WHAT THIS TASK INVOLVES: Would you transcribe the entries below, beginning at the line with "A: This is a" and ending after the line with "Q: How does", exactly, with no picture and nothing more?

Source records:
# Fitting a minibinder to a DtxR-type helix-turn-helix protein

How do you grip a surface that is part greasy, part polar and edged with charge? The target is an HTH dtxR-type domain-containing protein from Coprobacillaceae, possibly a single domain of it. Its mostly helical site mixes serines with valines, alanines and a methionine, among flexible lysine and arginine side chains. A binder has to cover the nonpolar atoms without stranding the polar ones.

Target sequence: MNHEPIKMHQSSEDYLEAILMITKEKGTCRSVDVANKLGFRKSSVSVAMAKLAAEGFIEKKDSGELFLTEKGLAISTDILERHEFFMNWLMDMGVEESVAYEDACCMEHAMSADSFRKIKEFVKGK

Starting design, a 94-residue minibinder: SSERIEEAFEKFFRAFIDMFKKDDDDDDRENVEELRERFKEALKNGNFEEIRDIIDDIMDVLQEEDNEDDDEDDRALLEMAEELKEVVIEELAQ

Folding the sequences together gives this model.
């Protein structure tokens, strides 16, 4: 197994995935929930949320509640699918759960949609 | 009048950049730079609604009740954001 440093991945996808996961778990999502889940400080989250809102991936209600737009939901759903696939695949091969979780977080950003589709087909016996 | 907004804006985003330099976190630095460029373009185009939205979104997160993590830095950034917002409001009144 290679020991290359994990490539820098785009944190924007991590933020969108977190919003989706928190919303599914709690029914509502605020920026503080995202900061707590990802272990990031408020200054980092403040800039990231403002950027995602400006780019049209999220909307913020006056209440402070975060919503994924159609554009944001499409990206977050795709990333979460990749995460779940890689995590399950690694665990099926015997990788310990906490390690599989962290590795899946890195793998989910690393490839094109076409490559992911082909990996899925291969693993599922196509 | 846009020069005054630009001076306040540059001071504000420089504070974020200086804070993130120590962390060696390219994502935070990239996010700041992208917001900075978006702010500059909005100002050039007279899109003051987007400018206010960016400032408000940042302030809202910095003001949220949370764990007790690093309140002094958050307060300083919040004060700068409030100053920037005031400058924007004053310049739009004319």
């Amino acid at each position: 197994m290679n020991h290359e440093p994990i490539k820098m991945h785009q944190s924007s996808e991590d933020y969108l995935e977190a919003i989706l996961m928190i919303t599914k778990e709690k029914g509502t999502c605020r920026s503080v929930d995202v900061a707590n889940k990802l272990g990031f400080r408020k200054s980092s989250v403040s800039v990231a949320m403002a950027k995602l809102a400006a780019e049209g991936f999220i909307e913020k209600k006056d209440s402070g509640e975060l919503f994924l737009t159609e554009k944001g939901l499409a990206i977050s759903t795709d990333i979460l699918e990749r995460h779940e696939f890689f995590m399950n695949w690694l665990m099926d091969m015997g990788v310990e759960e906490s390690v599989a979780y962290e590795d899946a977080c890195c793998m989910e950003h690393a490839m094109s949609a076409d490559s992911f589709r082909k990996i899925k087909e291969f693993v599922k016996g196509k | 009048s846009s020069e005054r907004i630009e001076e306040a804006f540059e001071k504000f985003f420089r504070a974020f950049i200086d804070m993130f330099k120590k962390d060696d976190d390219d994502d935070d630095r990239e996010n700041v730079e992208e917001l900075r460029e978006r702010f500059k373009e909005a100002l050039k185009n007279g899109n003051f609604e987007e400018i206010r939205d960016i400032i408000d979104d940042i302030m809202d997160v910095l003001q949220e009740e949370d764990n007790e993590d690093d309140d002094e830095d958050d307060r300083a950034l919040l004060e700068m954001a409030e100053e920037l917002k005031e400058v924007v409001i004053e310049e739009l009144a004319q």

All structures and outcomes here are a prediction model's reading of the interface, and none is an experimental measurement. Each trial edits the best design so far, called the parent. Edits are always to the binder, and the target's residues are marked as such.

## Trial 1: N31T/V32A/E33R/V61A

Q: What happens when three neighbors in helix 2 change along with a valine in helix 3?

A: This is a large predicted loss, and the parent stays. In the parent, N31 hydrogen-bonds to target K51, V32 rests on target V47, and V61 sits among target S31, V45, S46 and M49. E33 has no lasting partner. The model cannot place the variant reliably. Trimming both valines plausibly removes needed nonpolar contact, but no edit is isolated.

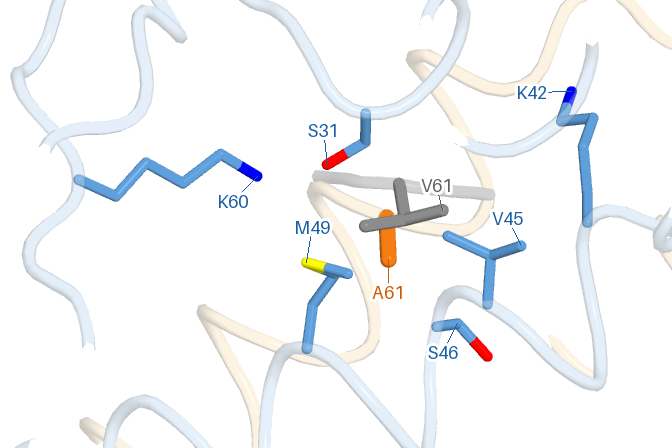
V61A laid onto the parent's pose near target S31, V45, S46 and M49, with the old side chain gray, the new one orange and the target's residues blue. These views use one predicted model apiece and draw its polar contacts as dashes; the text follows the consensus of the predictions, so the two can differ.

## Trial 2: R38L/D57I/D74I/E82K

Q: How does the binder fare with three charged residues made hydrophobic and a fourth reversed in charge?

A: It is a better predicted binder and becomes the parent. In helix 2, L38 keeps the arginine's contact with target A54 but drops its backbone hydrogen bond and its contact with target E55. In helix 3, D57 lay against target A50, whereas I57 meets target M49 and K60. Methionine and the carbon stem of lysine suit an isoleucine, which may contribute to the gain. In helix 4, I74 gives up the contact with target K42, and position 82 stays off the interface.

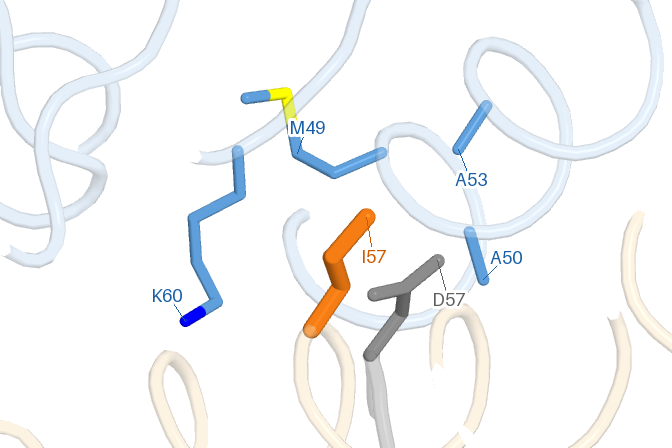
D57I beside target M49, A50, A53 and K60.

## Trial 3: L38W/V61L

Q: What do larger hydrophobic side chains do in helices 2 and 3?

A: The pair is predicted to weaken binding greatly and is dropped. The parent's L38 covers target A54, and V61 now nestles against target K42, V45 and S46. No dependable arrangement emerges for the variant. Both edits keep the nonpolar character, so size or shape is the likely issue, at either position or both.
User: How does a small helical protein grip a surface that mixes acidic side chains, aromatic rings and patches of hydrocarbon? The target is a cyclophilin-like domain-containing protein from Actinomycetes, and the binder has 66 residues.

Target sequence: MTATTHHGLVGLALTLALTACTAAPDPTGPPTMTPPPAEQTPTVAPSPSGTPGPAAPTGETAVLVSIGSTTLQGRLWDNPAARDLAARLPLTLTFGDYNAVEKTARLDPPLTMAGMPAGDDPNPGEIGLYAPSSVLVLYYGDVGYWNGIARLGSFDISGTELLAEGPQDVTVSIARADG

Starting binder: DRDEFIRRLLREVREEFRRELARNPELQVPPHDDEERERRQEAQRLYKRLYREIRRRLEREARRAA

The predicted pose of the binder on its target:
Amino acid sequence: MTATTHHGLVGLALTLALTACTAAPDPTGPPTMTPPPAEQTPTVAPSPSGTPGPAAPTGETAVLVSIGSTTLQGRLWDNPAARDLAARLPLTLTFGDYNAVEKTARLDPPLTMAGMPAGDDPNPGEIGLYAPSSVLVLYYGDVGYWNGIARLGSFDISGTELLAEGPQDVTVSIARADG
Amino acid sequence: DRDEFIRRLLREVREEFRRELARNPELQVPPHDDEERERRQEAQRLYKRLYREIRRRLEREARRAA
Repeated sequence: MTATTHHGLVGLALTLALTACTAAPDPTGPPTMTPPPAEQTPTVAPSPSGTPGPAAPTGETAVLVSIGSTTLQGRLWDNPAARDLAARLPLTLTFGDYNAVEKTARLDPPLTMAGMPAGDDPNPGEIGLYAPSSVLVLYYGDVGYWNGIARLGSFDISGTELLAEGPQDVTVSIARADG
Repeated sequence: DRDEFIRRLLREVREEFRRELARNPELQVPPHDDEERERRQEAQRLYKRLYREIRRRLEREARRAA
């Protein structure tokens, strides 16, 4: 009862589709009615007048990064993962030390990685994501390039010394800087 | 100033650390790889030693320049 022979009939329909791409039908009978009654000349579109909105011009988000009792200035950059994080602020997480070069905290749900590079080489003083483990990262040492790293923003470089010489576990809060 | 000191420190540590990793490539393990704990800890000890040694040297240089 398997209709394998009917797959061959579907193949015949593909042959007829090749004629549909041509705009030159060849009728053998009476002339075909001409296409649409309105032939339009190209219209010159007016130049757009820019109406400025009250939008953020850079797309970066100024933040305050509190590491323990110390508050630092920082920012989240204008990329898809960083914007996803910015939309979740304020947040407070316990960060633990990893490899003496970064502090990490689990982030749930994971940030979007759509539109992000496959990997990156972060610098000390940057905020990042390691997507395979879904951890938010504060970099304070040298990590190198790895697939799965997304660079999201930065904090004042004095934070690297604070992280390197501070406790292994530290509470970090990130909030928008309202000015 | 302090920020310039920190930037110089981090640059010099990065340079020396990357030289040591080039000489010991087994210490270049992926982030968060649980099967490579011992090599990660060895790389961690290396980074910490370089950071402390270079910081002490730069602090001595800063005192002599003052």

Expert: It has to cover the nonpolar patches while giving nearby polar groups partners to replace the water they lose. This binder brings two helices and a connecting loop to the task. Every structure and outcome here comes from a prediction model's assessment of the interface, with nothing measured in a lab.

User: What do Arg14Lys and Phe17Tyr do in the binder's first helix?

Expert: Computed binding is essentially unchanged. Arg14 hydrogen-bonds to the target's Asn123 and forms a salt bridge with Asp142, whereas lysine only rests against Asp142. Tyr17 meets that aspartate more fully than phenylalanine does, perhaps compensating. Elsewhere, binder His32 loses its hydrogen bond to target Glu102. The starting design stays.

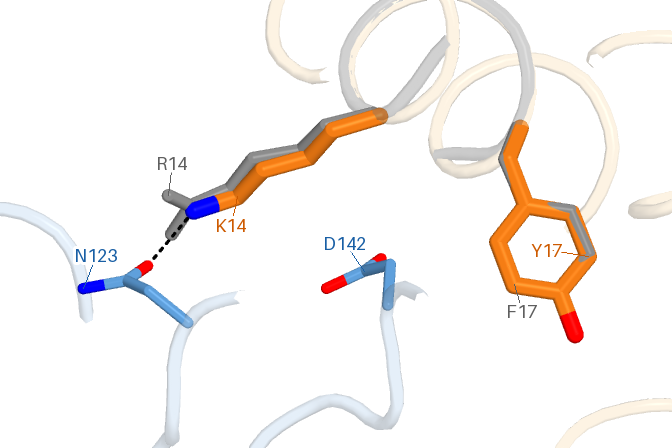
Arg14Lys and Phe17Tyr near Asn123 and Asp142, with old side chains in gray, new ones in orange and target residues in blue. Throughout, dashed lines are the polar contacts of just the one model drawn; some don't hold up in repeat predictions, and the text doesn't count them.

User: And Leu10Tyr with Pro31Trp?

ANSWER AREA:
A: This is a large predicted loss, and the parent stays. In the parent, N31 hydrogen-bonds to target K51, V32 rests on target V47, and V61 sits among target S31, V45, S46 and M49. E33 has no lasting partner. The model cannot place the variant reliably. Trimming both valines plausibly removes needed nonpolar contact, but no edit is isolated.

V61A laid onto the parent's pose near target S31, V45, S46 and M49, with the old side chain gray, the new one orange and the target's residues blue. These views use one predicted model apiece and draw its polar contacts as dashes; the text follows the consensus of the predictions, so the two can differ.

## Trial 2: R38L/D57I/D74I/E82K

Q: How does the binder fare with three charged residues made hydrophobic and a fourth reversed in charge?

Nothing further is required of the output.